In the fetal sheep, the baseline fetal plasma AVP concentrations are similar to maternal levels after mid-gestation. During the last trimester of gestation, fetal hypothalamic and pituitary responsiveness to both volume and osmolar stimuli for AVP secretion are well developed, and AVP exerts antidiuretic effects on the fetal kidney.¹¹² Baseline plasma levels of AVT in fetal sheep during the last trimester approximate values for AVP and OT.¹¹³ Presumably this AVT is derived from the posterior pituitary, but the stimuli for AVT secretion in the fetus are not defined.

During the final third of gestation, the sheep fetus responds to hemorrhage, hypertonic saline, angiotensin II, and hypoxia with increased AVP secretion. The inverse relationship of AVP mRNA and pituitary AVP content in the near-term fetal sheep suggests a dynamic AVP synthesis–content feedback relationship.^112,117 The responses to hypertonicity and dehydration in the newborn lamb are quantitatively comparable to the adult responses, whereas the response to hypoxia greatly exceeds that of the adult.¹¹²

In the fetus, AVP appears to function as a stress-responsive hormone. Perhaps the major potential stress for the fetus is hypoxia, and the response of AVP to hypoxia is increased compared with the maternal response and with the fetal AVP responses to osmolar stimuli.^3,118–121 Plasma AVP concentrations in human cord blood are elevated in association with intrauterine bradycardia and meconium passage.¹²⁰ The vasopressor action of AVP may be important in the maintenance of fetal circulatory homeostasis during hemorrhage and hypoxia; AVP has a limited effect on fetoplacental blood flow.^121,122 Fetal hypoxia is also a major stimulus for catecholamine release. There is little information on interaction between AVP and catecholamines during fetal hypoxia, but both fetal hypoxia and AVP stimulate anterior pituitary function.¹²¹ A role for AVP as a CRH is established in the adult, and the ovine fetal pituitary responds separately and synergistically to AVP and CRH early in the third trimester.¹²³ The role of AVP in controlling fetal corticotrophin release seems to decrease with gestational age. It is not known whether AVT functions as a fetal CRH.

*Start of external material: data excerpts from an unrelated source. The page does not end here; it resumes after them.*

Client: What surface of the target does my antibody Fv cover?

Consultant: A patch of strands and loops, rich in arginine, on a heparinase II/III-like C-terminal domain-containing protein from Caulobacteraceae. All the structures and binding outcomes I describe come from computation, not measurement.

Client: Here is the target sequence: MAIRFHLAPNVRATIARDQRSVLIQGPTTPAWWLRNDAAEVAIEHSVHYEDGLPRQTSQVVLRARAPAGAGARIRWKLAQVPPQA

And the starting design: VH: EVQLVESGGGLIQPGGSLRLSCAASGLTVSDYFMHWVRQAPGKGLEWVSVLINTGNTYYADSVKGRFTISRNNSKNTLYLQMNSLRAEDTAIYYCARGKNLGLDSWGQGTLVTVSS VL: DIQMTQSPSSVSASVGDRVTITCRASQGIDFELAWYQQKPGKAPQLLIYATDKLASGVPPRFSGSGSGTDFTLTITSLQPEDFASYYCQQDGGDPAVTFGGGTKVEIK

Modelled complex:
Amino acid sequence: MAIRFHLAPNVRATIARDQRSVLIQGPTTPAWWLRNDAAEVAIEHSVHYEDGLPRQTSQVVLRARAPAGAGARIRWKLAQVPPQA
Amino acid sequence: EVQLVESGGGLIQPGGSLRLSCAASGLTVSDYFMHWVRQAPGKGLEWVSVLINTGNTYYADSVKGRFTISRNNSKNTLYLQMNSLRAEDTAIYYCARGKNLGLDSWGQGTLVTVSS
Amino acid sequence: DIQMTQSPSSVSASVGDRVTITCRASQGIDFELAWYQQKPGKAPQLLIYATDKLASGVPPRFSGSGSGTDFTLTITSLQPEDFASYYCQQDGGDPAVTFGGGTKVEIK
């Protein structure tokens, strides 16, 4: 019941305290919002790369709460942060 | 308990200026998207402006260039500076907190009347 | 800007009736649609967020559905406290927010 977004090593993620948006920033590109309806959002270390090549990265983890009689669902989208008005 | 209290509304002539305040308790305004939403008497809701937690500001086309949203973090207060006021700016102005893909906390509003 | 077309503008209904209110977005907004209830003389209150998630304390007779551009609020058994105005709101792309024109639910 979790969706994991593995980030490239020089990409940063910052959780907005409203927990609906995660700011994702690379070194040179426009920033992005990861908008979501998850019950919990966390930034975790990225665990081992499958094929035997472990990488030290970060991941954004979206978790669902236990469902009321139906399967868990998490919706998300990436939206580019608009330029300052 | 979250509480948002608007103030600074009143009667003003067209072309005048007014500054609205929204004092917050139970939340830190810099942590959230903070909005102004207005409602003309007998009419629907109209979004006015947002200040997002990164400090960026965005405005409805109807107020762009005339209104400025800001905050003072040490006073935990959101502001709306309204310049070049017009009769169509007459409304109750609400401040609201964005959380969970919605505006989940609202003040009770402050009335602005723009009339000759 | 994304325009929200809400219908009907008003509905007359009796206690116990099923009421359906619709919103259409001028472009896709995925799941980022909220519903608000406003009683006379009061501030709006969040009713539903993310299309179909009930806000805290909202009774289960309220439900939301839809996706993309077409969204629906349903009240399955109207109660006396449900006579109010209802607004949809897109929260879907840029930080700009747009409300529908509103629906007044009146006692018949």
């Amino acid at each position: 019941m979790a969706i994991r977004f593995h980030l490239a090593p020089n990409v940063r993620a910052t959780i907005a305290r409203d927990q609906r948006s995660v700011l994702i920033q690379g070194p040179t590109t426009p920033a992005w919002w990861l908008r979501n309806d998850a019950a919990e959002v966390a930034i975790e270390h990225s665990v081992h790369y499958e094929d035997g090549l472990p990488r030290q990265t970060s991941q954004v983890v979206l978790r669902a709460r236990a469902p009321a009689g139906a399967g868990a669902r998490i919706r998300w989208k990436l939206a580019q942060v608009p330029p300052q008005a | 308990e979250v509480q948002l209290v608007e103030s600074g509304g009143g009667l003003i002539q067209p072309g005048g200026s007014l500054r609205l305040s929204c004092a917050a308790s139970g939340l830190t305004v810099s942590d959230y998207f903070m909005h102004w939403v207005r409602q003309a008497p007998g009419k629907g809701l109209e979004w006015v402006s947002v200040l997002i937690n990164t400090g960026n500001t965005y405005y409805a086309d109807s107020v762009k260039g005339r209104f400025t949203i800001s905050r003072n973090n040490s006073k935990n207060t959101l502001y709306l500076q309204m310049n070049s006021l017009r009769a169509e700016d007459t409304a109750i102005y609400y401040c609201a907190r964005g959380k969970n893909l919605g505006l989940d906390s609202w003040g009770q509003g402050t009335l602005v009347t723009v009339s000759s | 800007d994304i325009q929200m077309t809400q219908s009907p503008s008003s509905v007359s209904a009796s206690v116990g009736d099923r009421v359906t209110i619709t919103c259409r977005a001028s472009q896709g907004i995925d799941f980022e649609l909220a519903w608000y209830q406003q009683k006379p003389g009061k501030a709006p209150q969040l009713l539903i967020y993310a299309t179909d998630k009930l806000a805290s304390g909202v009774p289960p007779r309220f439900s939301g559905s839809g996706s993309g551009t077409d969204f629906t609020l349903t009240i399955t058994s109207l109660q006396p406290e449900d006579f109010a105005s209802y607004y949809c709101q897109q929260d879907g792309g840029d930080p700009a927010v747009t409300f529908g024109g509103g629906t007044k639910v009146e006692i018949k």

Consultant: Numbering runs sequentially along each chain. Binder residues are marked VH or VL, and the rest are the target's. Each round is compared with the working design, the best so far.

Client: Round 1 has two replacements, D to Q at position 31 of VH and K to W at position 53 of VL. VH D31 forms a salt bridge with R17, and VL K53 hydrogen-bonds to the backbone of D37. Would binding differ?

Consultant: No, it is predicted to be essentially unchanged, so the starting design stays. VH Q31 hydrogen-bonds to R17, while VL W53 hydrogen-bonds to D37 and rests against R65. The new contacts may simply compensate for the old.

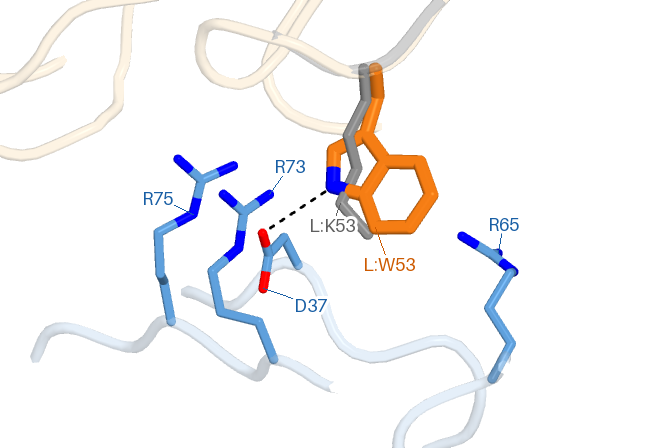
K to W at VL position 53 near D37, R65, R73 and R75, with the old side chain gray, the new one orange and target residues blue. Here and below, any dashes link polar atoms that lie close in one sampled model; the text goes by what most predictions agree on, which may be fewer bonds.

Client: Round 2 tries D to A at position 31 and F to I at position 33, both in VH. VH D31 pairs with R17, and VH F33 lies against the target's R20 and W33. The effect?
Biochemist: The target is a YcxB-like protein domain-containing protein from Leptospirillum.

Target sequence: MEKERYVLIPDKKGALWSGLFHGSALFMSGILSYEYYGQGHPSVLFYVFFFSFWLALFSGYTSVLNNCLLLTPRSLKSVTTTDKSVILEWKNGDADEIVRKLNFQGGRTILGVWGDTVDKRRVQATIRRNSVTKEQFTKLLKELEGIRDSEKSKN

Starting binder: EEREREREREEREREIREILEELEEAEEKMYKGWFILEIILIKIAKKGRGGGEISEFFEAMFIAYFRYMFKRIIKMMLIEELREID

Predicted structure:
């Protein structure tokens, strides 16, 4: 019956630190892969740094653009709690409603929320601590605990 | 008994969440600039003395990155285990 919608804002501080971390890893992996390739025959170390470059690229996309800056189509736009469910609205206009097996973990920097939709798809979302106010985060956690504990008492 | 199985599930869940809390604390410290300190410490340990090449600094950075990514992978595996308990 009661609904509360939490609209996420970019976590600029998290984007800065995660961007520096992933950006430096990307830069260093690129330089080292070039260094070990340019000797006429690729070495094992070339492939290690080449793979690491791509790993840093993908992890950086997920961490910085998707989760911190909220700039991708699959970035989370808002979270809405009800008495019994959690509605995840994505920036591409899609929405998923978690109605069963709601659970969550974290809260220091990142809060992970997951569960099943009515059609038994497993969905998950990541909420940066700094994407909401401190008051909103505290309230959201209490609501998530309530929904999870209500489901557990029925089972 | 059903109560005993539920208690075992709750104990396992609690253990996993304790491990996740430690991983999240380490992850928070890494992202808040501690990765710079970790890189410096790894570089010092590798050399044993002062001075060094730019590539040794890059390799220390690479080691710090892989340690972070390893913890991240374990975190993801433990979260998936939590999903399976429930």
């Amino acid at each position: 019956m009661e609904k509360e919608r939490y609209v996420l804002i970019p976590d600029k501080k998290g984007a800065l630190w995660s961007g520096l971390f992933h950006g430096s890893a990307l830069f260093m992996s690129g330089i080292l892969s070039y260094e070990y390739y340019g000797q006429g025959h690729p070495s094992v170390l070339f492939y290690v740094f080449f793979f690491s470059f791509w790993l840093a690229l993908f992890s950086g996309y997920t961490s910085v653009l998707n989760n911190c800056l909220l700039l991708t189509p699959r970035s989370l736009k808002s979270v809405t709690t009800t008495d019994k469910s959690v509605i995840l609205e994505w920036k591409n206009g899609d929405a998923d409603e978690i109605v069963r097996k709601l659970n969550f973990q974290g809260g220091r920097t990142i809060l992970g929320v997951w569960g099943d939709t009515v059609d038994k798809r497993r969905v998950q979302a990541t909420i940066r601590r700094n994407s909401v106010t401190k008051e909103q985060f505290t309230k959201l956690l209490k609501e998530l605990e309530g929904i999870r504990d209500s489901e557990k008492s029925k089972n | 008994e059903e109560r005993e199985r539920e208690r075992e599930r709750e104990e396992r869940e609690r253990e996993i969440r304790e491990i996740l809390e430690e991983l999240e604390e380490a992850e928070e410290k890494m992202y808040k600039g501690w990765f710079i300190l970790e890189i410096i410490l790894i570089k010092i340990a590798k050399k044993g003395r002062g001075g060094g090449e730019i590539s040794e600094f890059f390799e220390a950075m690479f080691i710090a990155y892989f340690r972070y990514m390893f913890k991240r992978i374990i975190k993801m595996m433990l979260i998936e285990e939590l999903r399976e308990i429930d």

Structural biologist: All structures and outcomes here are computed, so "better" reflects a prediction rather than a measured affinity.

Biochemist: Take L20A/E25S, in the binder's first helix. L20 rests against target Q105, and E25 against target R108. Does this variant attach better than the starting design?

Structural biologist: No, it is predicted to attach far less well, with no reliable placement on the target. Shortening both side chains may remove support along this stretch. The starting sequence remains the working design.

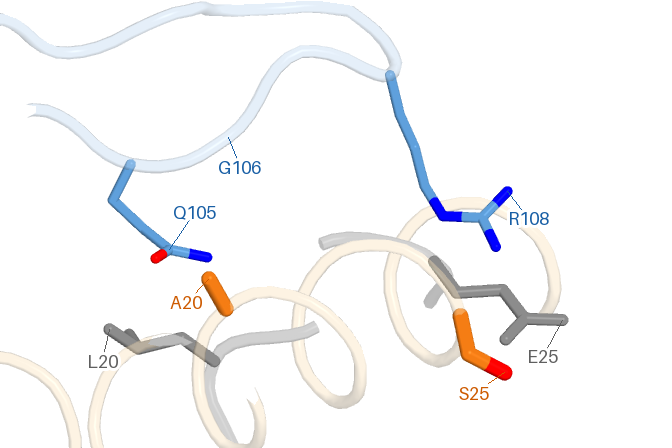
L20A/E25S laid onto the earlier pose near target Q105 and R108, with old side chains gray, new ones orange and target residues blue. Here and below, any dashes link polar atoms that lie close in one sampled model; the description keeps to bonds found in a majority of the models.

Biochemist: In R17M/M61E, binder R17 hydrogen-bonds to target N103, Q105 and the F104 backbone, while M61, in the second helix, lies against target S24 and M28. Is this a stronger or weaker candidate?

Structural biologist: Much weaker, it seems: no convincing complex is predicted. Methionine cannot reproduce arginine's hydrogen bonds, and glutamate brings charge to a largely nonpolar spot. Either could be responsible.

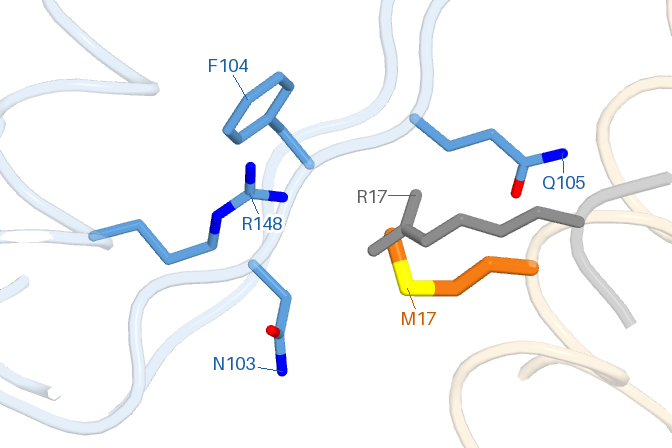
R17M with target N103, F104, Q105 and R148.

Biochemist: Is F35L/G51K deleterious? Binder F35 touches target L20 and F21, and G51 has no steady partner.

OT receptors have been demonstrated in human fetal membranes at term, and AVP receptors have been found in renal medullary membranes of newborn sheep.^3,124–126 Both AVP and AVT evoke antidiuretic actions in the sheep fetus during the last third of gestation, and both hormones act to conserve water for the fetus by inhibiting fluid loss into amniotic fluid through the lungs and kidneys.^118,122 Whether AVT exerts its effects through AVP receptors or separate fetal AVT receptors is not clear. Maximal concentrating capacity by the fetal kidney is limited to about 600 mmol/L. This limitation is due not to adequate AVP stimulation but rather to inherent immaturity of the renal tubules.